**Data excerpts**
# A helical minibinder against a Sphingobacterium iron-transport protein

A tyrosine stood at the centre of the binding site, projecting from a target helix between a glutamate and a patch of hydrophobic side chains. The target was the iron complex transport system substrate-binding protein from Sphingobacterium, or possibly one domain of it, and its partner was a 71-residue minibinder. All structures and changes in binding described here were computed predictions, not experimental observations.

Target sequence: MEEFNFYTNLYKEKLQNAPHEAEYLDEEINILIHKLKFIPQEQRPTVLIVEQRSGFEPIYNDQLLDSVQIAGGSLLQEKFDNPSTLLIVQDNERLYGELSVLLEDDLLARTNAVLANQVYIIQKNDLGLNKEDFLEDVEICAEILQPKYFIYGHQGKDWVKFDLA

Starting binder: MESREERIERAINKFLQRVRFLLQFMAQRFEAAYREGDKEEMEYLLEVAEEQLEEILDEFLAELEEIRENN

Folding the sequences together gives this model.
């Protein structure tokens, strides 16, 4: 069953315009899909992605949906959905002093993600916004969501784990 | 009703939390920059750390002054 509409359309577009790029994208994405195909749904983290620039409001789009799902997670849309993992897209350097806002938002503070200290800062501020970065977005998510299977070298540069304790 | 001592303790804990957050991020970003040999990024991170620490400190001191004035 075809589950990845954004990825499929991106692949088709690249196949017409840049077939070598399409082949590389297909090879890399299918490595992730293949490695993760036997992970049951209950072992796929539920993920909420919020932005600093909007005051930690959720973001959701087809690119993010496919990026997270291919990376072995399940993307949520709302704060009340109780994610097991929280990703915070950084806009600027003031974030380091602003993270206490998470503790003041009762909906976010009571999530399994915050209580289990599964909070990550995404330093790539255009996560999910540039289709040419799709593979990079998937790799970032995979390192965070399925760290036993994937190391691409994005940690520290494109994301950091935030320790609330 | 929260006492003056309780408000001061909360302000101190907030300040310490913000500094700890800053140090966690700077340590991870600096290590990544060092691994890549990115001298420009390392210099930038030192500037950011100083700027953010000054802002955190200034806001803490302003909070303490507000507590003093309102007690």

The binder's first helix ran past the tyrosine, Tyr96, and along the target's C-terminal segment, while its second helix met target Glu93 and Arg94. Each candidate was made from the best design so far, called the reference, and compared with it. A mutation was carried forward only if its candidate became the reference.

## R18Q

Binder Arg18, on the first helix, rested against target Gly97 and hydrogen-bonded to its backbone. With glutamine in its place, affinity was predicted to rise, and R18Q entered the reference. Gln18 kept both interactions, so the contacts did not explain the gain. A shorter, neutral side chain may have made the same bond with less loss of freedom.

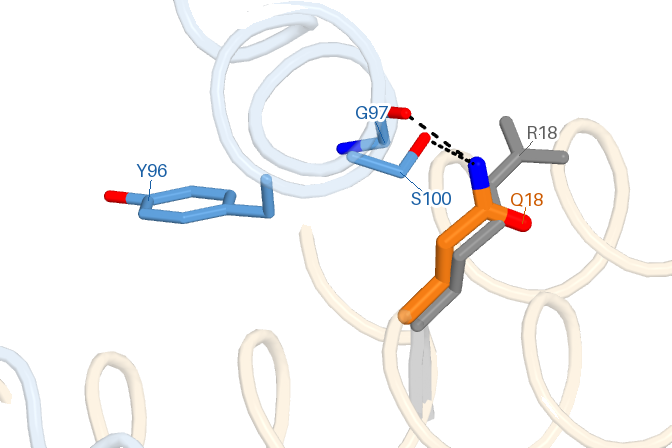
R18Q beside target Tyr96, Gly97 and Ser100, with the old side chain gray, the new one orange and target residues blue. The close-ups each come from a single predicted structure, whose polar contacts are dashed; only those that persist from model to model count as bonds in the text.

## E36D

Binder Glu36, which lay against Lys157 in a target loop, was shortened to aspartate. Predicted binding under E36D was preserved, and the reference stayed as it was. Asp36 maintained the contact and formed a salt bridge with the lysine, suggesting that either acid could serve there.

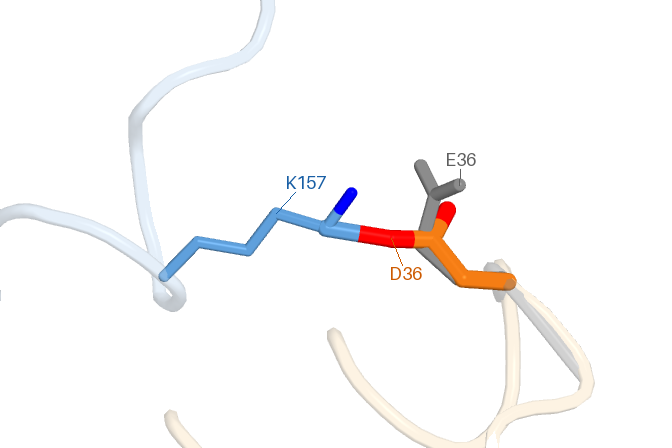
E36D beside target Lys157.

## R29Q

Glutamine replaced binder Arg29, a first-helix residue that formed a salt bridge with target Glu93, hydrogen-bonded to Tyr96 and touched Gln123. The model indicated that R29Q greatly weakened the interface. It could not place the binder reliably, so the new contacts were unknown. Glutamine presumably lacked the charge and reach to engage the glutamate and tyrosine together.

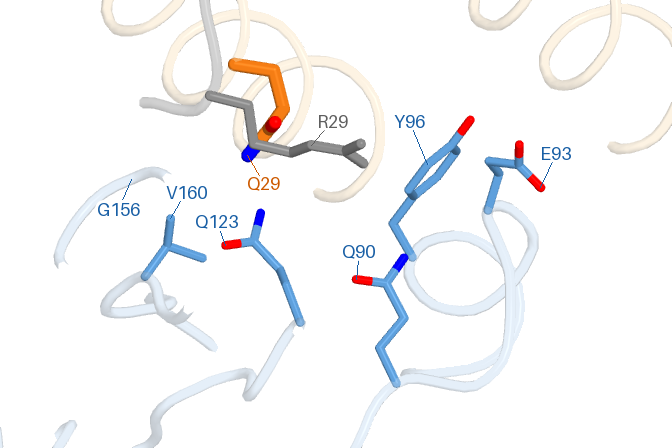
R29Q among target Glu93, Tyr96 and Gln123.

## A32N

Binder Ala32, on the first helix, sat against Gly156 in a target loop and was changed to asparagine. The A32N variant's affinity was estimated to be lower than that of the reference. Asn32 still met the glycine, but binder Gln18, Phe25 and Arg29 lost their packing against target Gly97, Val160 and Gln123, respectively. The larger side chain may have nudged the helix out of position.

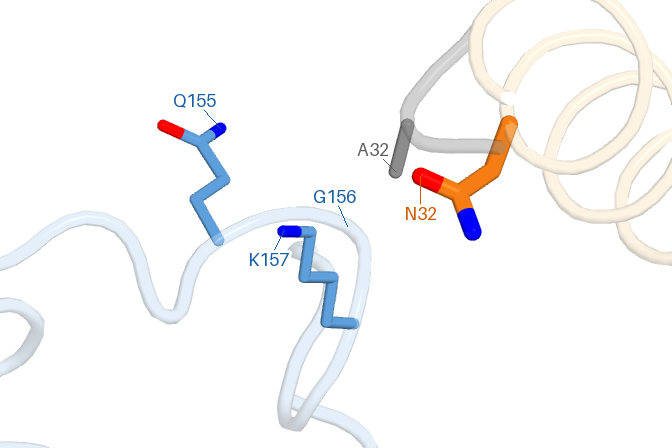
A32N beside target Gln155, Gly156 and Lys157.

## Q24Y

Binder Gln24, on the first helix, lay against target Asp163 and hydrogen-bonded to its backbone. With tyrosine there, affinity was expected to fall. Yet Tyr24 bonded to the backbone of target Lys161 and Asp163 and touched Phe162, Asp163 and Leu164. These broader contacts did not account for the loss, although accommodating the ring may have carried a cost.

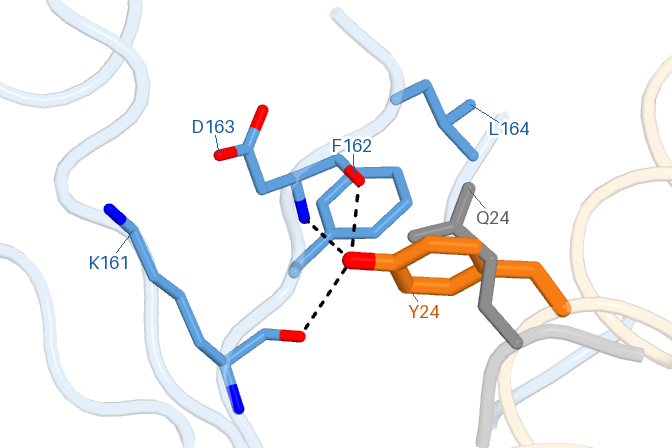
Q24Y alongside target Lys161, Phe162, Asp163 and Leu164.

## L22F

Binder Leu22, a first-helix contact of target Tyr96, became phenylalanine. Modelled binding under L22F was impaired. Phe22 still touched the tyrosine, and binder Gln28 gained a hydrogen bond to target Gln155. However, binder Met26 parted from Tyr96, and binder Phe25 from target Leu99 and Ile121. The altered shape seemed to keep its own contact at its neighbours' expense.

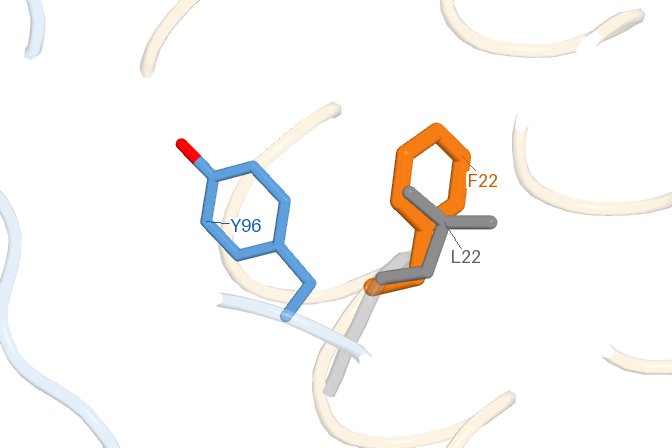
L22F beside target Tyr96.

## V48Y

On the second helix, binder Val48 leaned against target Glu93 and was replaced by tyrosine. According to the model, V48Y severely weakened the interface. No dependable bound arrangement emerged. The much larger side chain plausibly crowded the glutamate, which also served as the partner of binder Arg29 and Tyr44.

...

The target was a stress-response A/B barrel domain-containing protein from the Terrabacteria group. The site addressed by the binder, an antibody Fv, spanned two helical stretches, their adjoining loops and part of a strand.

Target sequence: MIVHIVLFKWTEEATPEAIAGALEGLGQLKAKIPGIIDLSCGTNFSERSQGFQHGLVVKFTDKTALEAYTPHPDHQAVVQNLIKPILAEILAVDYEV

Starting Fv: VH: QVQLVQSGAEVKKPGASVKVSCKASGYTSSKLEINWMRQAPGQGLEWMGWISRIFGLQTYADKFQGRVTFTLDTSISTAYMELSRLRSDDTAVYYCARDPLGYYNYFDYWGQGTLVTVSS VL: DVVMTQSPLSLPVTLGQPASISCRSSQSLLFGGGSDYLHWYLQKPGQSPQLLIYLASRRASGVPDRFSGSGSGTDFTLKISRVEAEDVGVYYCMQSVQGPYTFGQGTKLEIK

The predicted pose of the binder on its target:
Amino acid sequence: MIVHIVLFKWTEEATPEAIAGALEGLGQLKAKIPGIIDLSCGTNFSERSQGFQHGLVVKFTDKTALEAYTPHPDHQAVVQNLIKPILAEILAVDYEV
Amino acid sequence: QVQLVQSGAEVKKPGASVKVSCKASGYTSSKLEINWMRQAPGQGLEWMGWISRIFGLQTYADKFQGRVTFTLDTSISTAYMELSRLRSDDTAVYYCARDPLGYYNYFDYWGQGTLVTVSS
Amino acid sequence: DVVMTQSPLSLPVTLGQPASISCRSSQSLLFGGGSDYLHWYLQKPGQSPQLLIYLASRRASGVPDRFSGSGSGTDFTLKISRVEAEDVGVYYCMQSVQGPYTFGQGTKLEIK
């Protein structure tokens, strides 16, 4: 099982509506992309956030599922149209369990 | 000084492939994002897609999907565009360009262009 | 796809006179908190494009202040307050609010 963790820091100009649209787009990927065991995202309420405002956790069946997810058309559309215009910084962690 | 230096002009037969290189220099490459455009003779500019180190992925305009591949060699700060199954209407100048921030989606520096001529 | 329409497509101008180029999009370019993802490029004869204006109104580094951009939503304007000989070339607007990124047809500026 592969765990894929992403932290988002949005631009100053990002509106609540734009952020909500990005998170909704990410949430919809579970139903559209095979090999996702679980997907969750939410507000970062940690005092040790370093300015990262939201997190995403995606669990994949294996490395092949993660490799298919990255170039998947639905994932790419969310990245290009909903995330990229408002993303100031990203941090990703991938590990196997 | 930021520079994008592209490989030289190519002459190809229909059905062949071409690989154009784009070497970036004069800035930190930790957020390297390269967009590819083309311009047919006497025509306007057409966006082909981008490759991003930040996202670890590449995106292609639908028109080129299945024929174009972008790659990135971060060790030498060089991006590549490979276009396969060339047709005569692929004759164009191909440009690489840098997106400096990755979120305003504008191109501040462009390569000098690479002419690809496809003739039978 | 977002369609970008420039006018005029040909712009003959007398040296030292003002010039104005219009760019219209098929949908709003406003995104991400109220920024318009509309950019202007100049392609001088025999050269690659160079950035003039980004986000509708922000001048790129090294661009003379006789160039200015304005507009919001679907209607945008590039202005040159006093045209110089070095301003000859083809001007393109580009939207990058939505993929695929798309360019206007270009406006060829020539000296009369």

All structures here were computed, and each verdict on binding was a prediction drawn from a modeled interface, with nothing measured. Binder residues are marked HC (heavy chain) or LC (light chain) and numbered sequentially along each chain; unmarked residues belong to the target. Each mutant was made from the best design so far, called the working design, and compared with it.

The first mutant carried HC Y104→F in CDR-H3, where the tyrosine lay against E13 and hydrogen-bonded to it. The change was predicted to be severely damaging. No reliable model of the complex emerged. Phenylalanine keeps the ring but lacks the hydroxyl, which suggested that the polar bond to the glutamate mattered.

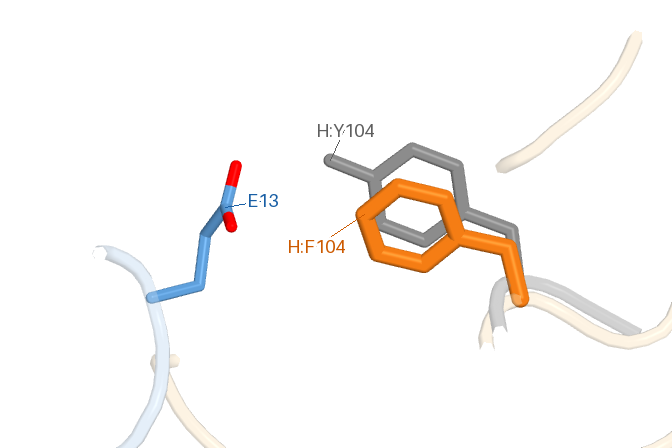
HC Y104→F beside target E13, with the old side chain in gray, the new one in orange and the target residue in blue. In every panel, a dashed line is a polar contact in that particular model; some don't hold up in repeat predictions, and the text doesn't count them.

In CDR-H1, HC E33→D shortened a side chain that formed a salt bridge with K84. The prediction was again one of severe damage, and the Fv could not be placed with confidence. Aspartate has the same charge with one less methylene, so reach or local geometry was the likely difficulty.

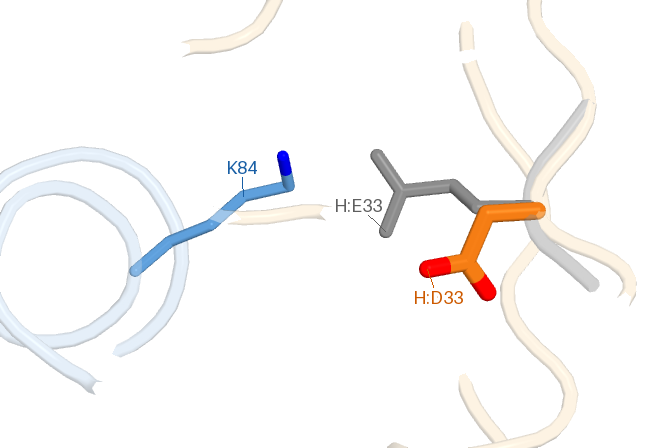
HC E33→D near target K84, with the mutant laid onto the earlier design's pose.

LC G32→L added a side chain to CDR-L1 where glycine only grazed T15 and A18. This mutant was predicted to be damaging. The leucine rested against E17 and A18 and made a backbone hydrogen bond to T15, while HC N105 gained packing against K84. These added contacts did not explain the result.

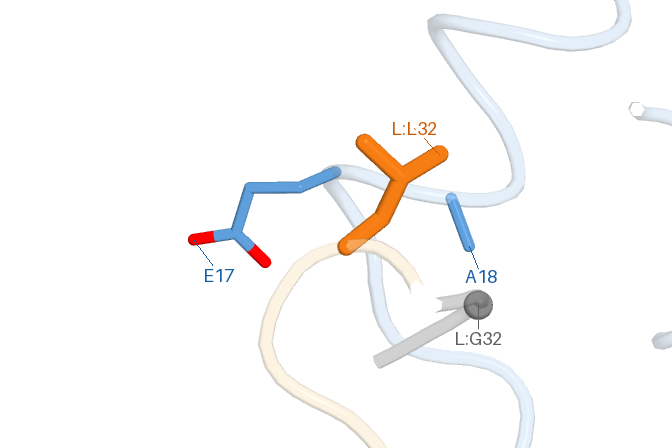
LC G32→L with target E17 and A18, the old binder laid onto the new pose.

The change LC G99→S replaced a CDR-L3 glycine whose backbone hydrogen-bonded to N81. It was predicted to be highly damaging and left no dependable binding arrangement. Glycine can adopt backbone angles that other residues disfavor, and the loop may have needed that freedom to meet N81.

**Directions for this task**
Work out how many lines in the records above contain the word "laid". State only that number.

**Solution**
2